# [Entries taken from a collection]

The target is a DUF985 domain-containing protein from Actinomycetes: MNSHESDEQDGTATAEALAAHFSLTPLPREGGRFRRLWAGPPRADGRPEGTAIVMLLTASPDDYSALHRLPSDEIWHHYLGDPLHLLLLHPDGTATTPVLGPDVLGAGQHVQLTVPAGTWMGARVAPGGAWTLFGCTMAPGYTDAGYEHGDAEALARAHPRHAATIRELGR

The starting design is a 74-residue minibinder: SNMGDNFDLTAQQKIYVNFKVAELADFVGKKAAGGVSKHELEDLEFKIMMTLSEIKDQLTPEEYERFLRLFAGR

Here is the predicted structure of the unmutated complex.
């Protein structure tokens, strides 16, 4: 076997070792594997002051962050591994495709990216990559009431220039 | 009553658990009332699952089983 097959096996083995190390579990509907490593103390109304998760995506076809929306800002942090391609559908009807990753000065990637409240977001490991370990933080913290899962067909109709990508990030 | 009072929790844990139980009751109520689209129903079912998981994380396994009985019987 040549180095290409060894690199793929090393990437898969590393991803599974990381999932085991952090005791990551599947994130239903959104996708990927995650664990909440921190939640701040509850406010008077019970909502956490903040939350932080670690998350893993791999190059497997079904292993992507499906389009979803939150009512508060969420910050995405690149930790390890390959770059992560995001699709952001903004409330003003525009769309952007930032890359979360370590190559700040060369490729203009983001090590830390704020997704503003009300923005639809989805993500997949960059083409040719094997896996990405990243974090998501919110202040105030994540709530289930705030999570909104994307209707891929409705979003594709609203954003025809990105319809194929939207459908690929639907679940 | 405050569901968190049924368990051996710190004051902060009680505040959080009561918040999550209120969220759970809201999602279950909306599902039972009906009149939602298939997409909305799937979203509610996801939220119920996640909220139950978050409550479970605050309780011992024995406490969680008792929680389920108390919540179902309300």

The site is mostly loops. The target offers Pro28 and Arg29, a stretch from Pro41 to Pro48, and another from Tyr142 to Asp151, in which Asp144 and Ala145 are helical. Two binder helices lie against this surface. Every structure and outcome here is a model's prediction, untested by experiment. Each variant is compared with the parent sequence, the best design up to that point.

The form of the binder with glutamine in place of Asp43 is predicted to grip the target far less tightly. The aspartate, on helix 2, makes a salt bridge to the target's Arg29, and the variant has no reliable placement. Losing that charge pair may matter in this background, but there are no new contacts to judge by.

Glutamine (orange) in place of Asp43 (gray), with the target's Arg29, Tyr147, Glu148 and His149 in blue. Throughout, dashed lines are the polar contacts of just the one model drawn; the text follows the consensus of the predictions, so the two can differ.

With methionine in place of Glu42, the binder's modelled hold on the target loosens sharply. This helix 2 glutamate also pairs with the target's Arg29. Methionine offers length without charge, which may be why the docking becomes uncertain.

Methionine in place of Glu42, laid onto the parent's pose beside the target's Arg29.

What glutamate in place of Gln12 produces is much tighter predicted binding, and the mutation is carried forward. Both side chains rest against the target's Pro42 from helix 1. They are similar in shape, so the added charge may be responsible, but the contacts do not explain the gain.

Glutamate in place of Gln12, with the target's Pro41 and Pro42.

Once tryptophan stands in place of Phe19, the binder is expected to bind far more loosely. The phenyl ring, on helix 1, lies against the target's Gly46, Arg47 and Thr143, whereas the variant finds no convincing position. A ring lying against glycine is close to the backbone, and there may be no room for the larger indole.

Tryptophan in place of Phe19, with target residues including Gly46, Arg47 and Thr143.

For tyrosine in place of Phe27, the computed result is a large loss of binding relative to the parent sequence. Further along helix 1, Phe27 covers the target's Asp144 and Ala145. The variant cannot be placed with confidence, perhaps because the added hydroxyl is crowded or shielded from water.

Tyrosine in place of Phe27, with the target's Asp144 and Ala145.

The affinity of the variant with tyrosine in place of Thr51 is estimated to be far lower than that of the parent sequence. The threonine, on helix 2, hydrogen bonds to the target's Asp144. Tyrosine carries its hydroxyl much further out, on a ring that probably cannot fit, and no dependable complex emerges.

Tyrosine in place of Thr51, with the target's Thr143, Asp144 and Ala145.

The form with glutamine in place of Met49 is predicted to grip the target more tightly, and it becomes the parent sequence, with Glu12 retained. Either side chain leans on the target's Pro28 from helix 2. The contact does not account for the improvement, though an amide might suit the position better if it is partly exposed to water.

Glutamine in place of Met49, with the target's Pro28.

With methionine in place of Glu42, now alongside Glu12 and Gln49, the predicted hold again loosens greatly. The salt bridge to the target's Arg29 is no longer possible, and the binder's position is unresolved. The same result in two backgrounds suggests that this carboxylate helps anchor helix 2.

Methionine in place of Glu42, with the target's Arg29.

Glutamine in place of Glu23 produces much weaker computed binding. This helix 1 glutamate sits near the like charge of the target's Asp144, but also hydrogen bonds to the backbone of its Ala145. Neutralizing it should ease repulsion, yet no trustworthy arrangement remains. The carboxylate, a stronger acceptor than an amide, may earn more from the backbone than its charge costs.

# [Requirement]
Your answer must be the lines from the one that contains "For tyrosine in" through the last line of the entries above, copied exactly, with no other lines.

# [Final answer]
For tyrosine in place of Phe27, the computed result is a large loss of binding relative to the parent sequence. Further along helix 1, Phe27 covers the target's Asp144 and Ala145. The variant cannot be placed with confidence, perhaps because the added hydroxyl is crowded or shielded from water.

Tyrosine in place of Phe27, with the target's Asp144 and Ala145.

The affinity of the variant with tyrosine in place of Thr51 is estimated to be far lower than that of the parent sequence. The threonine, on helix 2, hydrogen bonds to the target's Asp144. Tyrosine carries its hydroxyl much further out, on a ring that probably cannot fit, and no dependable complex emerges.

Tyrosine in place of Thr51, with the target's Thr143, Asp144 and Ala145.

The form with glutamine in place of Met49 is predicted to grip the target more tightly, and it becomes the parent sequence, with Glu12 retained. Either side chain leans on the target's Pro28 from helix 2. The contact does not account for the improvement, though an amide might suit the position better if it is partly exposed to water.

Glutamine in place of Met49, with the target's Pro28.

With methionine in place of Glu42, now alongside Glu12 and Gln49, the predicted hold again loosens greatly. The salt bridge to the target's Arg29 is no longer possible, and the binder's position is unresolved. The same result in two backgrounds suggests that this carboxylate helps anchor helix 2.

Methionine in place of Glu42, with the target's Arg29.

Glutamine in place of Glu23 produces much weaker computed binding. This helix 1 glutamate sits near the like charge of the target's Asp144, but also hydrogen bonds to the backbone of its Ala145. Neutralizing it should ease repulsion, yet no trustworthy arrangement remains. The carboxylate, a stronger acceptor than an amide, may earn more from the backbone than its charge costs.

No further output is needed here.